Voting is such a basic requirement of democracy that it is baffling how any citizen could fail in the responsibility to go to the polls on Election Day. These days, the commitment to assure freedom, justice and equality for all is under attack in the republic. One would expect that all citizens averse to the authoritarianism proposed by conservative Republicans would be certain to cast their votes.
For Blacks, every election is important, regardless of the issues or the candidates. Every election is a test of the dynamic political response to any subject before them. Conservatives still remember the massive turnout for Lyndon Johnson in 1964 that assured the passage of the Civil Rights Act. The one-sided 95% Black vote for Johnson also assured passage of the Voting Rights Act in 1965 and the Federal Fair Housing Act of 1968.

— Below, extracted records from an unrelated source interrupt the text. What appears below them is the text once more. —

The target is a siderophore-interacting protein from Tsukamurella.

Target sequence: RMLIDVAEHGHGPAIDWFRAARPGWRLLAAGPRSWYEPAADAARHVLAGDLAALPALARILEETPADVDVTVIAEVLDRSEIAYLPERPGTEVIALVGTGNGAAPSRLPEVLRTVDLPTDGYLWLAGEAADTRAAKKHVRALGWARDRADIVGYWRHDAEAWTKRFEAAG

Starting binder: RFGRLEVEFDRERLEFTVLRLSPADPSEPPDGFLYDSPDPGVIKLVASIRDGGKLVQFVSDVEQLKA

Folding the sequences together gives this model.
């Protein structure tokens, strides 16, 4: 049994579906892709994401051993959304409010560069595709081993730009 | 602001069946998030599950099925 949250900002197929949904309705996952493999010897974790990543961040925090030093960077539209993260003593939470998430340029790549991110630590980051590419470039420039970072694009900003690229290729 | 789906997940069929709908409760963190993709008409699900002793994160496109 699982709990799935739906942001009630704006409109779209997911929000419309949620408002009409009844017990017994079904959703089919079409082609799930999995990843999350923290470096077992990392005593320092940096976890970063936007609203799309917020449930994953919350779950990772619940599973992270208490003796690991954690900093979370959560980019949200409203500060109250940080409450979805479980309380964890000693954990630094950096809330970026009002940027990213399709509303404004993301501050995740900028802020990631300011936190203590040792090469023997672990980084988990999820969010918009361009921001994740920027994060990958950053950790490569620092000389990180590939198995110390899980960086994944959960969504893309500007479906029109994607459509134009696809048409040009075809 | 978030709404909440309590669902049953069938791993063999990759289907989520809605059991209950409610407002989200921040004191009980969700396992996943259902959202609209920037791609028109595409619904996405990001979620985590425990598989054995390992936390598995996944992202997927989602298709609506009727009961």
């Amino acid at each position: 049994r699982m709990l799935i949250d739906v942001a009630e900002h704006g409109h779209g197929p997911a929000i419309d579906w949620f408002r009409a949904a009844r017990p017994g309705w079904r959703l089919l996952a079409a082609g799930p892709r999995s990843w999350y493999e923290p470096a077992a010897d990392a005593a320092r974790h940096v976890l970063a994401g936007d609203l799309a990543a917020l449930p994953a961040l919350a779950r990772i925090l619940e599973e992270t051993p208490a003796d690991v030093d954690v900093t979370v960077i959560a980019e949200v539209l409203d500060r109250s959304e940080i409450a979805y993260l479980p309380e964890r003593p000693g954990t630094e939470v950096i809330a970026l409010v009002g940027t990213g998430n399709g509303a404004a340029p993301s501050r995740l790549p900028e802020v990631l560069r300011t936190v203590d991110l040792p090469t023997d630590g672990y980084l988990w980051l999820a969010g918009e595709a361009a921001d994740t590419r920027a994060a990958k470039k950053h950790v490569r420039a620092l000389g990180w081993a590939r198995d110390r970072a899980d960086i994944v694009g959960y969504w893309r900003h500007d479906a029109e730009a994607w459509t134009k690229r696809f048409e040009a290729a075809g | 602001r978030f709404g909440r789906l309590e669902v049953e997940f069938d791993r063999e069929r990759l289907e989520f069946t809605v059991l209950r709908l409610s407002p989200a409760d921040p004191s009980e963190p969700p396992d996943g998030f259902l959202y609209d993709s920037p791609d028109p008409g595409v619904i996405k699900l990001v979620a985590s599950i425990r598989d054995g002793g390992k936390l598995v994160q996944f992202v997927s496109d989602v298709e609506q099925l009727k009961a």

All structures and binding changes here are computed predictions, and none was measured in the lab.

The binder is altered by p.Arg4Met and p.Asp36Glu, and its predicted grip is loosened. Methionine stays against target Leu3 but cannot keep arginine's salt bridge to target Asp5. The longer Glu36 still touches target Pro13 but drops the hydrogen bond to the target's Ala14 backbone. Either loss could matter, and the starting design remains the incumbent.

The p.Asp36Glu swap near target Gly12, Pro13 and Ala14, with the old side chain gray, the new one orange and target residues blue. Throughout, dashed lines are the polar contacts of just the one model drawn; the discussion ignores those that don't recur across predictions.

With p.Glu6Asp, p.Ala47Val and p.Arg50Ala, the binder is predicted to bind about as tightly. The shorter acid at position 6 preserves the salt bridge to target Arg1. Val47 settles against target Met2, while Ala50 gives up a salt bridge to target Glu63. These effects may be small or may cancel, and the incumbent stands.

Since the LBJ election in 1964, Republicans have had to promote presidential candidates with the capacity to win despite losing 90% of the Black vote. The effort to overcome this impediment has induced conservatives to attack in courts the provisions of the Voting Rights Act and to engage in essentially unconstitutional strategies to diminish the Black vote or modify its power with questionable political redistricting strategies.

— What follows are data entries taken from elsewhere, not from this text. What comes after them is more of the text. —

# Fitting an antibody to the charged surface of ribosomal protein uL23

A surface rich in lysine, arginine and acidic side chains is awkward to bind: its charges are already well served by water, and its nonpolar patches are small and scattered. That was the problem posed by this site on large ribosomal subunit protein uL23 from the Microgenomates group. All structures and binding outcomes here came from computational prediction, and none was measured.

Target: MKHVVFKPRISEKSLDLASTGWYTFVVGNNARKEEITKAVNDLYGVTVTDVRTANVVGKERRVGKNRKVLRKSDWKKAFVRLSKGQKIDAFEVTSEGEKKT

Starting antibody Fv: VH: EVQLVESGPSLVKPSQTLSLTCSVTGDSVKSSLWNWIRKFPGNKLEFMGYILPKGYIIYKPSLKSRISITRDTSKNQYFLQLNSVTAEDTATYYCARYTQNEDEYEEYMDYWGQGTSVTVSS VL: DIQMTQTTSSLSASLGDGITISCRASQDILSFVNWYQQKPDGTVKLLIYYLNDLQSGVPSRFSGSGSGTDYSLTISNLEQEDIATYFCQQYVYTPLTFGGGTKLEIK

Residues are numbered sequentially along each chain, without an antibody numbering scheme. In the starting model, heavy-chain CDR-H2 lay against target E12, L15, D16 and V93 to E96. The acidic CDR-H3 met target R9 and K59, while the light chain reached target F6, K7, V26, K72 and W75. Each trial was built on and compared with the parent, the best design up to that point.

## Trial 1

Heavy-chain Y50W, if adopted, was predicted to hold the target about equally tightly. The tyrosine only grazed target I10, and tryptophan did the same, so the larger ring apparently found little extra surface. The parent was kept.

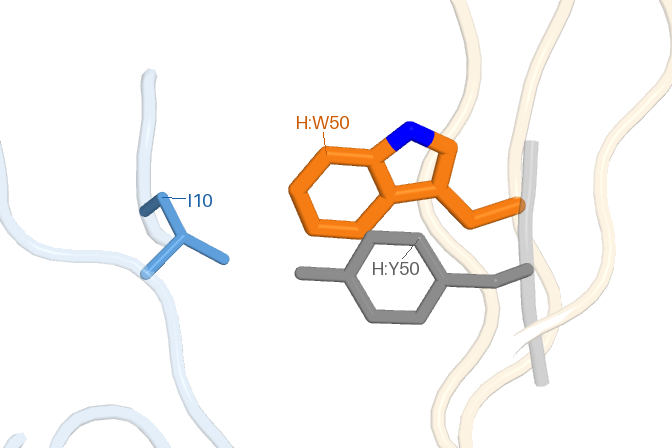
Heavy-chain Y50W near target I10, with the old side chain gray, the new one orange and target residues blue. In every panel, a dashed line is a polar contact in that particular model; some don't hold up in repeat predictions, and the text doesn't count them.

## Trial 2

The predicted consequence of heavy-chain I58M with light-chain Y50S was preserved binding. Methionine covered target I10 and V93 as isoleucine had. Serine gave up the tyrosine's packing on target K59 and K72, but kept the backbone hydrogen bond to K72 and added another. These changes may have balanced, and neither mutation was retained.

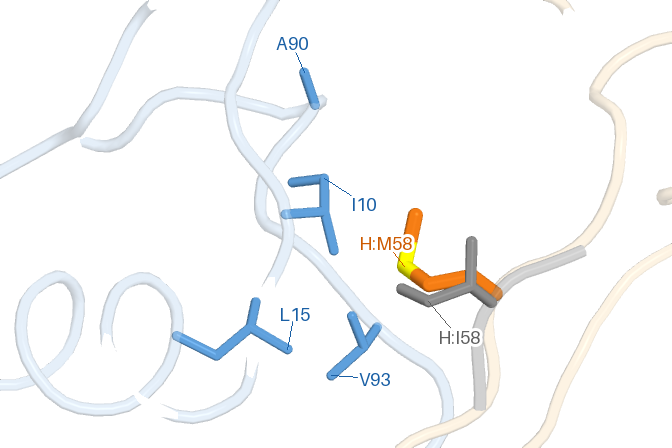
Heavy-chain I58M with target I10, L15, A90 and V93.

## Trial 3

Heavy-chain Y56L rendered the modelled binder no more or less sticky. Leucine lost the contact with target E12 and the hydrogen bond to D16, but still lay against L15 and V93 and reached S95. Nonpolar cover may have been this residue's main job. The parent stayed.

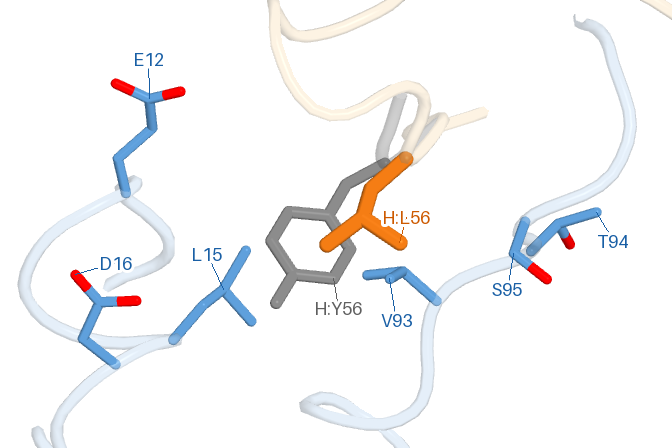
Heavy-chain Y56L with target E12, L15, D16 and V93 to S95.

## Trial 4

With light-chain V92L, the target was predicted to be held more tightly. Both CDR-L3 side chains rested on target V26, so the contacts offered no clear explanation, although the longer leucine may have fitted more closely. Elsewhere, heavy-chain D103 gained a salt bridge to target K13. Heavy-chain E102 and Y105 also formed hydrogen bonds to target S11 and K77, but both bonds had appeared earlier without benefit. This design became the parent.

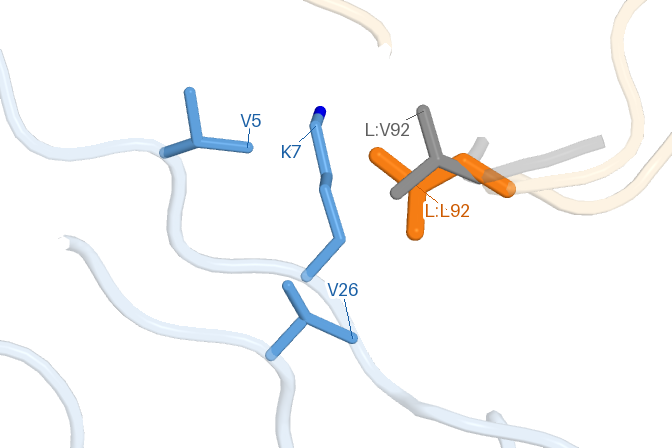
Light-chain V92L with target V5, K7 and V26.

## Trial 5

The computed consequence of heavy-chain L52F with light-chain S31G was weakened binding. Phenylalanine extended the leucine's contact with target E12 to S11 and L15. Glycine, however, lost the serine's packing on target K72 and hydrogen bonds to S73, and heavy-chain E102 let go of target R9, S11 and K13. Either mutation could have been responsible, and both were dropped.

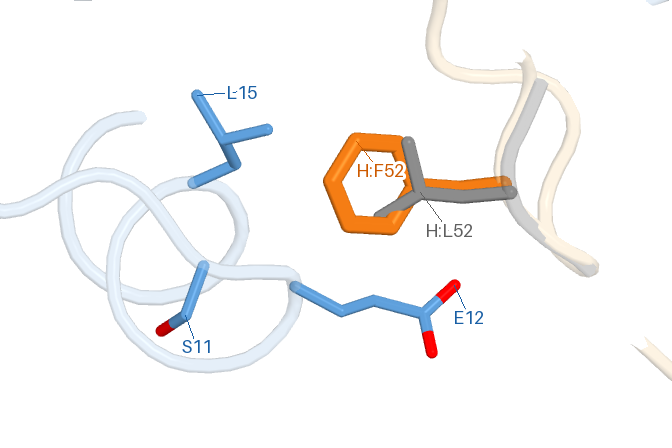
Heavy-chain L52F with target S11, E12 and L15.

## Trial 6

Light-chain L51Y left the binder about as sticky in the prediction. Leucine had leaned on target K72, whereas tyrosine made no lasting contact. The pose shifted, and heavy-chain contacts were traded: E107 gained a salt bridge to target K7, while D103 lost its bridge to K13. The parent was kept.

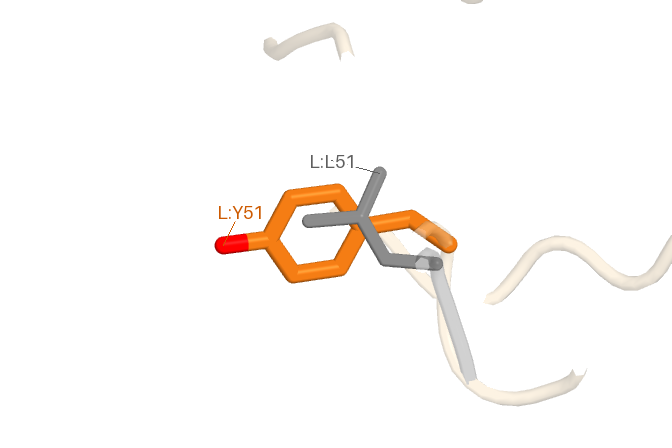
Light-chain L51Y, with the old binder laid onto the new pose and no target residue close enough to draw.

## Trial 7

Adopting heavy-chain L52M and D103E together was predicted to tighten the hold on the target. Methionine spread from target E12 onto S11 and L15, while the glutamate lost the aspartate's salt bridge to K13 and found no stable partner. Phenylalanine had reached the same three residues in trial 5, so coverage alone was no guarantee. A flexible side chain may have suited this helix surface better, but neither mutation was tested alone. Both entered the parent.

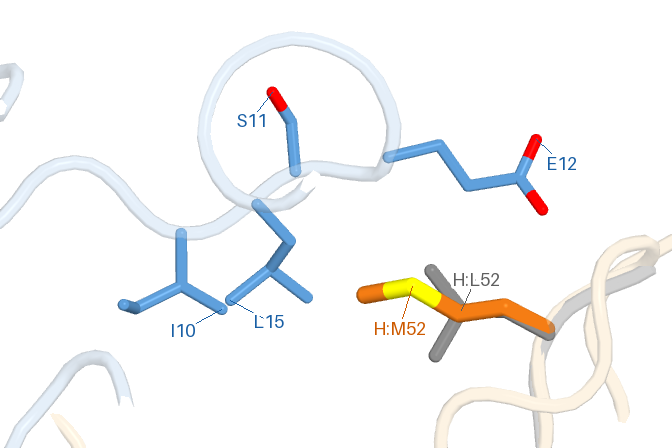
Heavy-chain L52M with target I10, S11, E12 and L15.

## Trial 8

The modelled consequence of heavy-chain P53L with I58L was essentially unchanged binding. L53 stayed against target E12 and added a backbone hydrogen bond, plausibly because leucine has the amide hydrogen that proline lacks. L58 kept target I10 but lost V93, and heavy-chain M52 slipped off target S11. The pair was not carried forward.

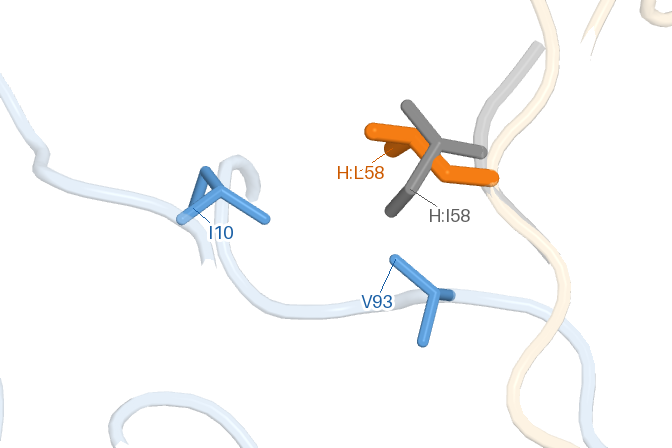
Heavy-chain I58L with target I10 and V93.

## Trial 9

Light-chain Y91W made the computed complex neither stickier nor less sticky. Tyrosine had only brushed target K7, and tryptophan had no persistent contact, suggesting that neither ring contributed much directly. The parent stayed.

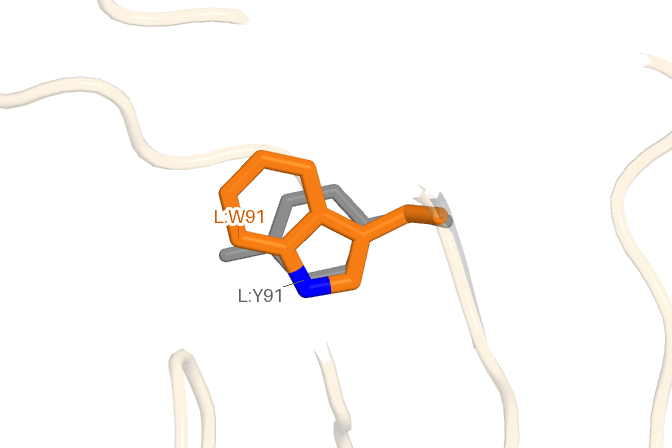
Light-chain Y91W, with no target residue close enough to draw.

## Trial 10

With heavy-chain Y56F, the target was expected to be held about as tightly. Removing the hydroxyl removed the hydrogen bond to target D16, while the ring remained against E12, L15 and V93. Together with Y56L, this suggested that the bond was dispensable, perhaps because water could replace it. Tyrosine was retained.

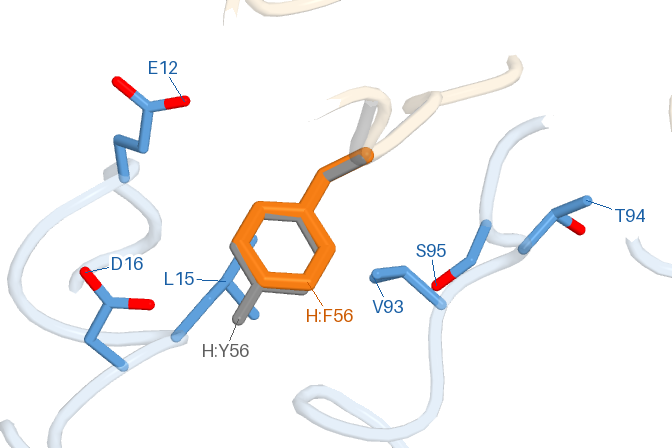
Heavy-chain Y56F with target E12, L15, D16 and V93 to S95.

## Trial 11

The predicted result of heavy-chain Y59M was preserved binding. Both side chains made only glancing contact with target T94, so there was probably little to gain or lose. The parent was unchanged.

When the Bay State Banner was first published in 1965, the Black vote had just emerged from the victory that established the Civil Rights Act to make it unlawful everywhere in the United States to discriminate on the basis of race in education, employment and places of public accommodation.
The Banner’s slogan on the paper at that time was “Unity, Progress. Let’s do it ourselves.” The message was to work together to achieve change without undue reliance on affirmative action. Early on there was some unrealistic expectation that benefits would come from affirmative action, that was considered by some to be a quasi form of reparations.
Blacks have a visionary concept of America and the commitment and endurance to exercise their right to vote in every election to enact it democratically.